**PROBLEM TO SOLVE**
Would you please repeat exactly the entries below, starting at the line with "Heavy Asp56→Tyr with Lys64, Glu66 and Lys69." and ending at the line with "Result: Predicted binding is improved, and", and nothing outside that range? Leave out the pictures.

**SUPPLIED MATERIAL**
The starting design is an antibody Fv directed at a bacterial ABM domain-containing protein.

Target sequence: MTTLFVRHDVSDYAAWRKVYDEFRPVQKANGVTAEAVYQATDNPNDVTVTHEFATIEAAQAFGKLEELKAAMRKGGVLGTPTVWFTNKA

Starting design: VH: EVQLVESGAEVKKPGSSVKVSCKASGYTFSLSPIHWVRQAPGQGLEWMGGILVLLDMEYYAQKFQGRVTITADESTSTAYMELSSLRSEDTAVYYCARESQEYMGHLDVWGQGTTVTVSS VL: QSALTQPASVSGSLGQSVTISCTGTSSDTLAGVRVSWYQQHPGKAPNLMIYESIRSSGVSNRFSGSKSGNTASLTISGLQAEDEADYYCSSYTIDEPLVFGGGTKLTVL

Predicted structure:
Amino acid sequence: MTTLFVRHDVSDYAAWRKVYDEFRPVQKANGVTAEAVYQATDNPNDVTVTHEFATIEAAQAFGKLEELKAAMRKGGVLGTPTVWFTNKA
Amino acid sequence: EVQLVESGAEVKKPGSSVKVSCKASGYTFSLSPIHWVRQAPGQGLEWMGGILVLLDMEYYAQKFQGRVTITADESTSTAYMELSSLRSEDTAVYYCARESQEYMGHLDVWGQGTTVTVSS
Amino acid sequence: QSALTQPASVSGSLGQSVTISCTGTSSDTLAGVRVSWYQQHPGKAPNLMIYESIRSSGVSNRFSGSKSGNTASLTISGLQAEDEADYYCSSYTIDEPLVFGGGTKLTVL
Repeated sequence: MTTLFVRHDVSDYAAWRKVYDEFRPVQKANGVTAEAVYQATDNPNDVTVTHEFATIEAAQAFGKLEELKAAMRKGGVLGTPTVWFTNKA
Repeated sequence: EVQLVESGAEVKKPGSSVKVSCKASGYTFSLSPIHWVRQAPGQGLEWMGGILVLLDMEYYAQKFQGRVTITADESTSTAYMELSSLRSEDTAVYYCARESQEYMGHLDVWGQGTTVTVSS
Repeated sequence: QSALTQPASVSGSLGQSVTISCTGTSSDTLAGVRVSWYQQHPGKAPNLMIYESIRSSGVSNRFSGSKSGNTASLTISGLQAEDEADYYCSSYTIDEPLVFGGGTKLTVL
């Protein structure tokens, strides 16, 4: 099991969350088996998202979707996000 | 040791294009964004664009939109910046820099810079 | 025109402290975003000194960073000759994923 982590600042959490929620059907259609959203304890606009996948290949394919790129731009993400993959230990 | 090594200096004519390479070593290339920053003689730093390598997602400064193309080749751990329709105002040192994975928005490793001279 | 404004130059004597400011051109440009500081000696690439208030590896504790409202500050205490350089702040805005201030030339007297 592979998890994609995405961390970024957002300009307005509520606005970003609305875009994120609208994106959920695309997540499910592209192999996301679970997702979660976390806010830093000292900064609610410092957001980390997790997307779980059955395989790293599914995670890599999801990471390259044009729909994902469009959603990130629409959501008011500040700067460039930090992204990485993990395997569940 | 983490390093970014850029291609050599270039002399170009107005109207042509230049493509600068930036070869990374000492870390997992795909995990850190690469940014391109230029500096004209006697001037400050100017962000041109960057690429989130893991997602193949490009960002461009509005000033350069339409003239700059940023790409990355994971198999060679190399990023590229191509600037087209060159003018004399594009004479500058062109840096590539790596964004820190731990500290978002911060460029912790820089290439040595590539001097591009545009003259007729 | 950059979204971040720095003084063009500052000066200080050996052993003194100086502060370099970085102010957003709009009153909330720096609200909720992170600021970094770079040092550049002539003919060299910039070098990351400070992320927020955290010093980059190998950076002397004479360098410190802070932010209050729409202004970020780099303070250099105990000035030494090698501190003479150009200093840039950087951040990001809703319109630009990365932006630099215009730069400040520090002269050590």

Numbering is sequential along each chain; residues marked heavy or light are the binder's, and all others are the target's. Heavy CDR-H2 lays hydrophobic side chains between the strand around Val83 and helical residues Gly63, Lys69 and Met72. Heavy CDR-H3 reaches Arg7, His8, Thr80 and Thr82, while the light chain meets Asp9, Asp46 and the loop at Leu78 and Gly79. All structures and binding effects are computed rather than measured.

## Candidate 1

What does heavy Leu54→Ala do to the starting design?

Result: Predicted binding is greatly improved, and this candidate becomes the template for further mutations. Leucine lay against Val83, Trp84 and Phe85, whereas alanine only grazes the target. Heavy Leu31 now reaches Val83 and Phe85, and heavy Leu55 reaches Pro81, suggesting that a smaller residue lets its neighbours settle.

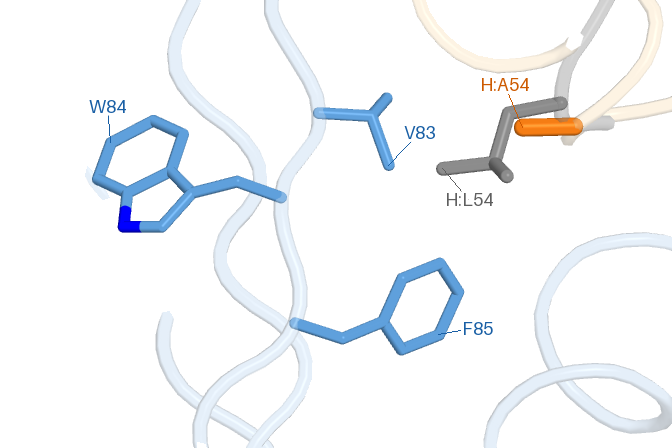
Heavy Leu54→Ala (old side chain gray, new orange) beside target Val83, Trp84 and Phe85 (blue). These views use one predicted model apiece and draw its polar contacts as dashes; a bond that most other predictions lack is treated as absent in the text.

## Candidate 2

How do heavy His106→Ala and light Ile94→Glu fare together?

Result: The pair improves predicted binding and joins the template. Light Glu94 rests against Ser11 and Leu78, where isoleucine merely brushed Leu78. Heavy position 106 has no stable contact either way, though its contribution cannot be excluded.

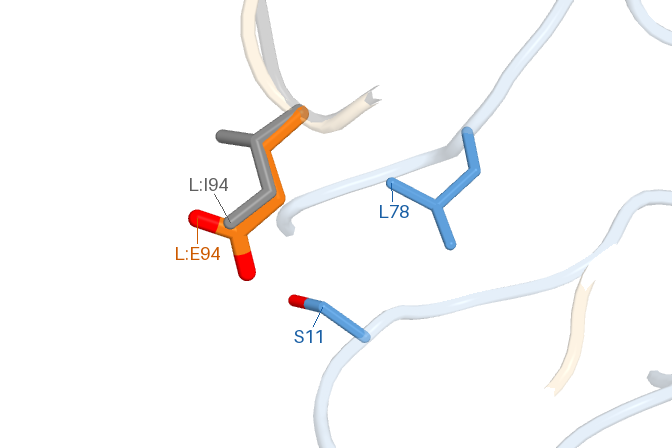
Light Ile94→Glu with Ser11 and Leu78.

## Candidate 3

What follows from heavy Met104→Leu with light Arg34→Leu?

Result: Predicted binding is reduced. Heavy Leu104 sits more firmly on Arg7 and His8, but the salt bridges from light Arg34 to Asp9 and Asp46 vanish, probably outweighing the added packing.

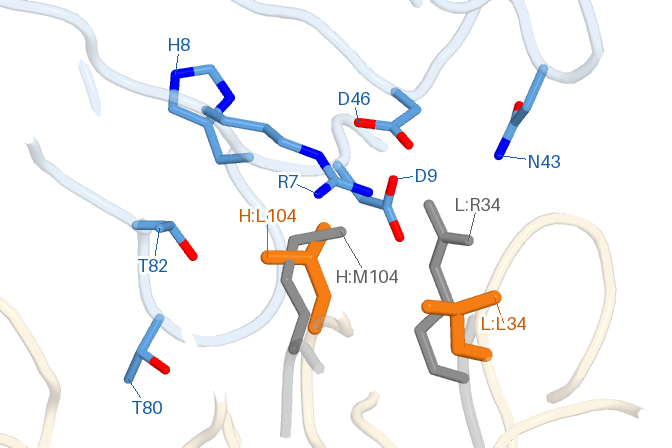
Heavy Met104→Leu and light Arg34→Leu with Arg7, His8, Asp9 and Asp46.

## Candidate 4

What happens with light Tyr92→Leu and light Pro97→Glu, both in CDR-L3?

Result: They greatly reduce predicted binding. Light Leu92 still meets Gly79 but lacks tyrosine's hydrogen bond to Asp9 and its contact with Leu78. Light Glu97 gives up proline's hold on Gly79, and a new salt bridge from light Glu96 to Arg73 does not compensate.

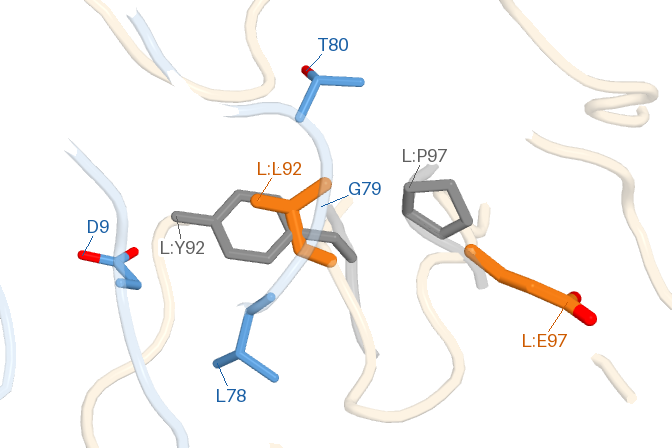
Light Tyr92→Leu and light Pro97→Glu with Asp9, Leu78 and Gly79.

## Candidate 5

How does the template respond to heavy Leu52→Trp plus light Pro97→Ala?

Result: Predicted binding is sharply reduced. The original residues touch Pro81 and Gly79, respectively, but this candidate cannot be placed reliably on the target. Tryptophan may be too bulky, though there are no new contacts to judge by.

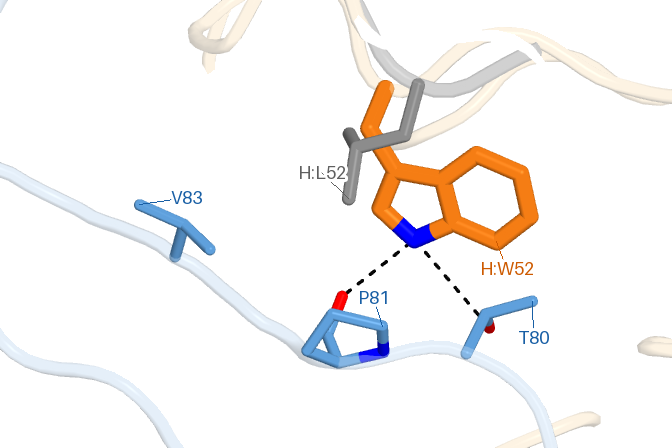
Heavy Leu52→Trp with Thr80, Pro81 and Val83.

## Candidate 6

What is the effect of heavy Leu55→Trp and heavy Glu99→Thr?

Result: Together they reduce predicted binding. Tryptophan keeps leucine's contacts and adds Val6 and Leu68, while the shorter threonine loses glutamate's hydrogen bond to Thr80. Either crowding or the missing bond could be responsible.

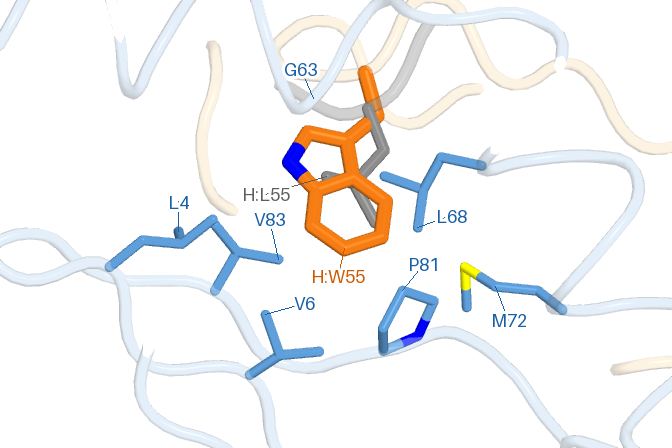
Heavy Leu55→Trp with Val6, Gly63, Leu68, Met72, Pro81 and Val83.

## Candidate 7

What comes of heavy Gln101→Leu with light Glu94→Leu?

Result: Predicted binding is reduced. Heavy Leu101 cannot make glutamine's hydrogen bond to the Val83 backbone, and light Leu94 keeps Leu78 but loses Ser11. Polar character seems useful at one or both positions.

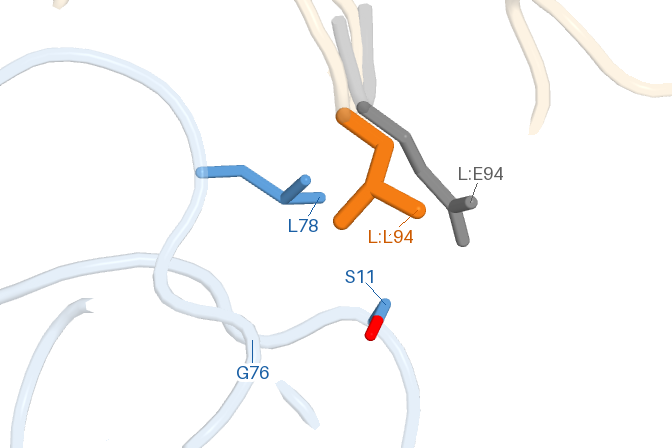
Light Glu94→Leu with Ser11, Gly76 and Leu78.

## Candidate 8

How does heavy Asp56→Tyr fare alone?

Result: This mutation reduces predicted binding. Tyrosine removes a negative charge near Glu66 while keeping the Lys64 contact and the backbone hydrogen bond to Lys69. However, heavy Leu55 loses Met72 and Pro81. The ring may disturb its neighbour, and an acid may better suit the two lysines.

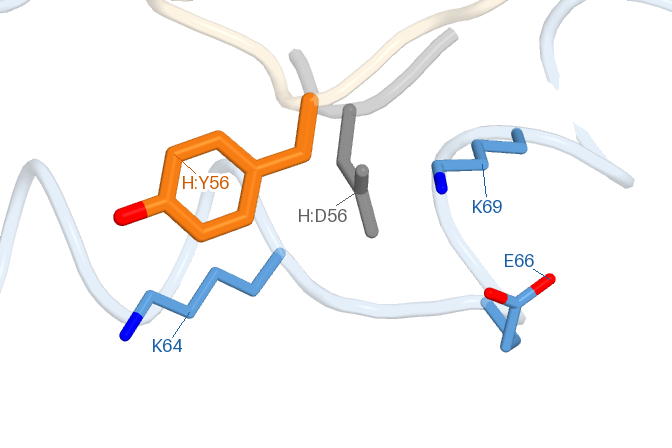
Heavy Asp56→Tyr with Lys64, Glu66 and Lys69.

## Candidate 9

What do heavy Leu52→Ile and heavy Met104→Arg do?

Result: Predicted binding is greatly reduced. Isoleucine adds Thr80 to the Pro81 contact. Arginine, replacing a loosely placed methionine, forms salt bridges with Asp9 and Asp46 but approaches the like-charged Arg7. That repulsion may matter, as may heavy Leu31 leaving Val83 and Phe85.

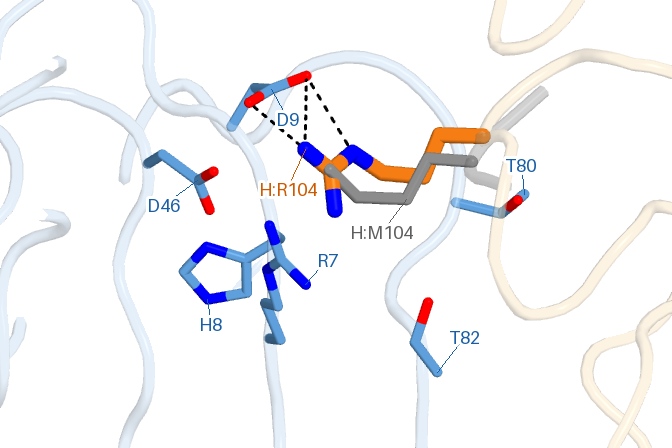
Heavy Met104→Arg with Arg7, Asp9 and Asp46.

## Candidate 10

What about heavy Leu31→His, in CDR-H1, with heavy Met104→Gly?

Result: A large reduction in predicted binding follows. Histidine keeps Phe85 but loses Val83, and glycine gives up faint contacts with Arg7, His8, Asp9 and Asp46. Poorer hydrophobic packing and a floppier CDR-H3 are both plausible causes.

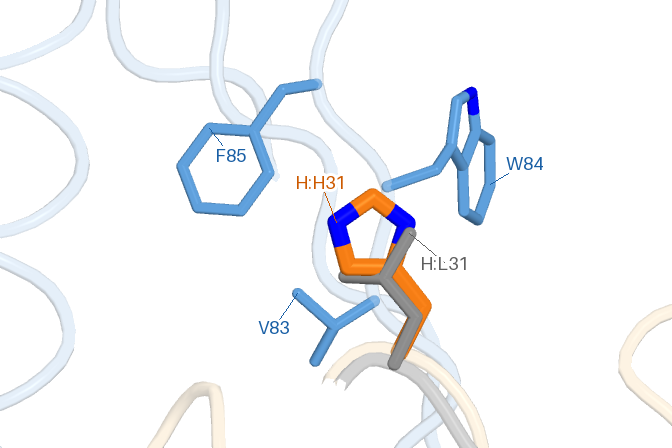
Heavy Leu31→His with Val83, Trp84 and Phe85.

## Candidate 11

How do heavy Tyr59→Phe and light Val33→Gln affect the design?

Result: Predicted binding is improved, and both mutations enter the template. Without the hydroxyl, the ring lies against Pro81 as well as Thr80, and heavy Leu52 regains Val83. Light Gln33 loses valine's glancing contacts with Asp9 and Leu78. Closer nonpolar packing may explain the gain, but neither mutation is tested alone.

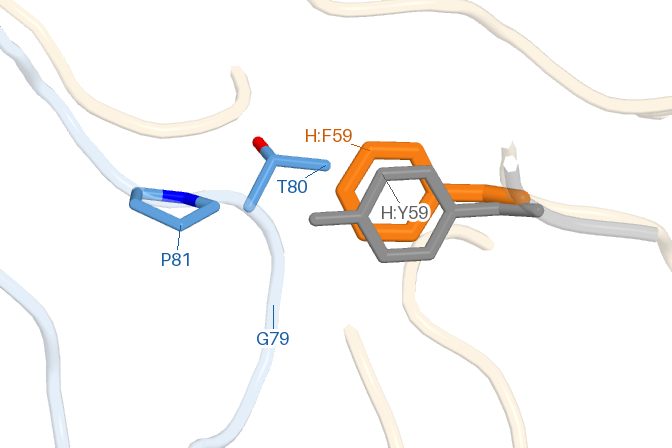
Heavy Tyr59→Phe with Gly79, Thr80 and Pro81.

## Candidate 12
==
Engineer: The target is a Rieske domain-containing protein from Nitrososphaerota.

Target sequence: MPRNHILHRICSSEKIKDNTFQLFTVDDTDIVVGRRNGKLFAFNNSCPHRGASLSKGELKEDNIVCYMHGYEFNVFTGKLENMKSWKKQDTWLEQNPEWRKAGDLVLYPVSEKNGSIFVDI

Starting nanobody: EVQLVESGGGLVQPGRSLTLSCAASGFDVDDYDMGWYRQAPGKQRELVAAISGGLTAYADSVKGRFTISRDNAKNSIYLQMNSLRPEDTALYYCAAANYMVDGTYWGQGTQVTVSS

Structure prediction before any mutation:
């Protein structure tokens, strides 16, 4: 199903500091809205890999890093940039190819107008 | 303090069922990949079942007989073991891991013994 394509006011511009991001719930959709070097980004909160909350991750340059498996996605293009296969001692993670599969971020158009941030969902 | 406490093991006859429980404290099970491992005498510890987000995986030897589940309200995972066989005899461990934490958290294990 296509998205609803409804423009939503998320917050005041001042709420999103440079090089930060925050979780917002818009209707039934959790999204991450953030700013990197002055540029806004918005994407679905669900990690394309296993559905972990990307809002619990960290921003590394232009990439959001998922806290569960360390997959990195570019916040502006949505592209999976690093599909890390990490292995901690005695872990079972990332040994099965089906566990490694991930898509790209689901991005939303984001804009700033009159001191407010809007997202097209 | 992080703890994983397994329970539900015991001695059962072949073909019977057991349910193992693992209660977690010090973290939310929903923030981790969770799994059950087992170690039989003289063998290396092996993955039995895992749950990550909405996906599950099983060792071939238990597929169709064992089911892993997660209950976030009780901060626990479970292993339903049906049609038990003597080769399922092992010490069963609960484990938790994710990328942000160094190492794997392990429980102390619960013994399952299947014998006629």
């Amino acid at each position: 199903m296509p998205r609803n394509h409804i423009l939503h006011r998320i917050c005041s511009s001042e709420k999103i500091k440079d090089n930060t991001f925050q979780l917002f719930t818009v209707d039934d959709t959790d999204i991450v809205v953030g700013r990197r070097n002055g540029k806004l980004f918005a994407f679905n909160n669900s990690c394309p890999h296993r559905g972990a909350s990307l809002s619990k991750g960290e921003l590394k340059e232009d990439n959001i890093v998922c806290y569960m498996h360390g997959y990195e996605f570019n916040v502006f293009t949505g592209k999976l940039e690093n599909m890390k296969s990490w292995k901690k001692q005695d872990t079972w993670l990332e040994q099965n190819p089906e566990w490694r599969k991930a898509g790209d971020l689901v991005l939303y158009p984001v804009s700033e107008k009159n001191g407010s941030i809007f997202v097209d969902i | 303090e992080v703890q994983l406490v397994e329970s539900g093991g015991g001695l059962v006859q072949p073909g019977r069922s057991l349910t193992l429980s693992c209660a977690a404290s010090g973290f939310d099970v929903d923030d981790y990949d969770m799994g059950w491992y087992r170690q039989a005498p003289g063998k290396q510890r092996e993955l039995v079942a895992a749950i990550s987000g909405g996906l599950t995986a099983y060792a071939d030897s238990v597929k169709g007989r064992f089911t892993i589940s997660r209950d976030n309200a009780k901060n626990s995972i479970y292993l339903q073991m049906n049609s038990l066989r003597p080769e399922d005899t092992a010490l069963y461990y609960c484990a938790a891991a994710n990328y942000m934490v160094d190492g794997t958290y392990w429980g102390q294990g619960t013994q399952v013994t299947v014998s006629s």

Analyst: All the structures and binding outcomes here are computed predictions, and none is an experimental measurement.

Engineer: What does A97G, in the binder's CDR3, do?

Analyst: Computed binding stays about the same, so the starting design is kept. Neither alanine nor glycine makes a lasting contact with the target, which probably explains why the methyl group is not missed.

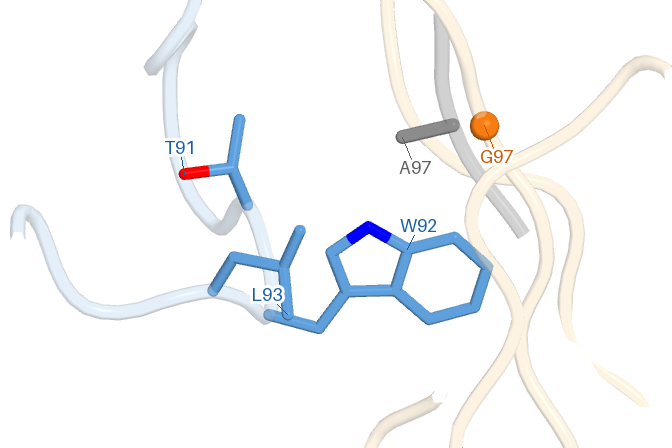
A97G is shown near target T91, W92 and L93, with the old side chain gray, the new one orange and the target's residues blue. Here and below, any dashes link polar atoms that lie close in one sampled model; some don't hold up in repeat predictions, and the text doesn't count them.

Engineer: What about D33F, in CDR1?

**WORKED SOLUTION**
Heavy Asp56→Tyr with Lys64, Glu66 and Lys69.

## Candidate 9

What do heavy Leu52→Ile and heavy Met104→Arg do?

Result: Predicted binding is greatly reduced. Isoleucine adds Thr80 to the Pro81 contact. Arginine, replacing a loosely placed methionine, forms salt bridges with Asp9 and Asp46 but approaches the like-charged Arg7. That repulsion may matter, as may heavy Leu31 leaving Val83 and Phe85.

Heavy Met104→Arg with Arg7, Asp9 and Asp46.

## Candidate 10

What about heavy Leu31→His, in CDR-H1, with heavy Met104→Gly?

Result: A large reduction in predicted binding follows. Histidine keeps Phe85 but loses Val83, and glycine gives up faint contacts with Arg7, His8, Asp9 and Asp46. Poorer hydrophobic packing and a floppier CDR-H3 are both plausible causes.

Heavy Leu31→His with Val83, Trp84 and Phe85.

## Candidate 11

How do heavy Tyr59→Phe and light Val33→Gln affect the design?

Result: Predicted binding is improved, and both mutations enter the template. Without the hydroxyl, the ring lies against Pro81 as well as Thr80, and heavy Leu52 regains Val83. Light Gln33 loses valine's glancing contacts with Asp9 and Leu78. Closer nonpolar packing may explain the gain, but neither mutation is tested alone.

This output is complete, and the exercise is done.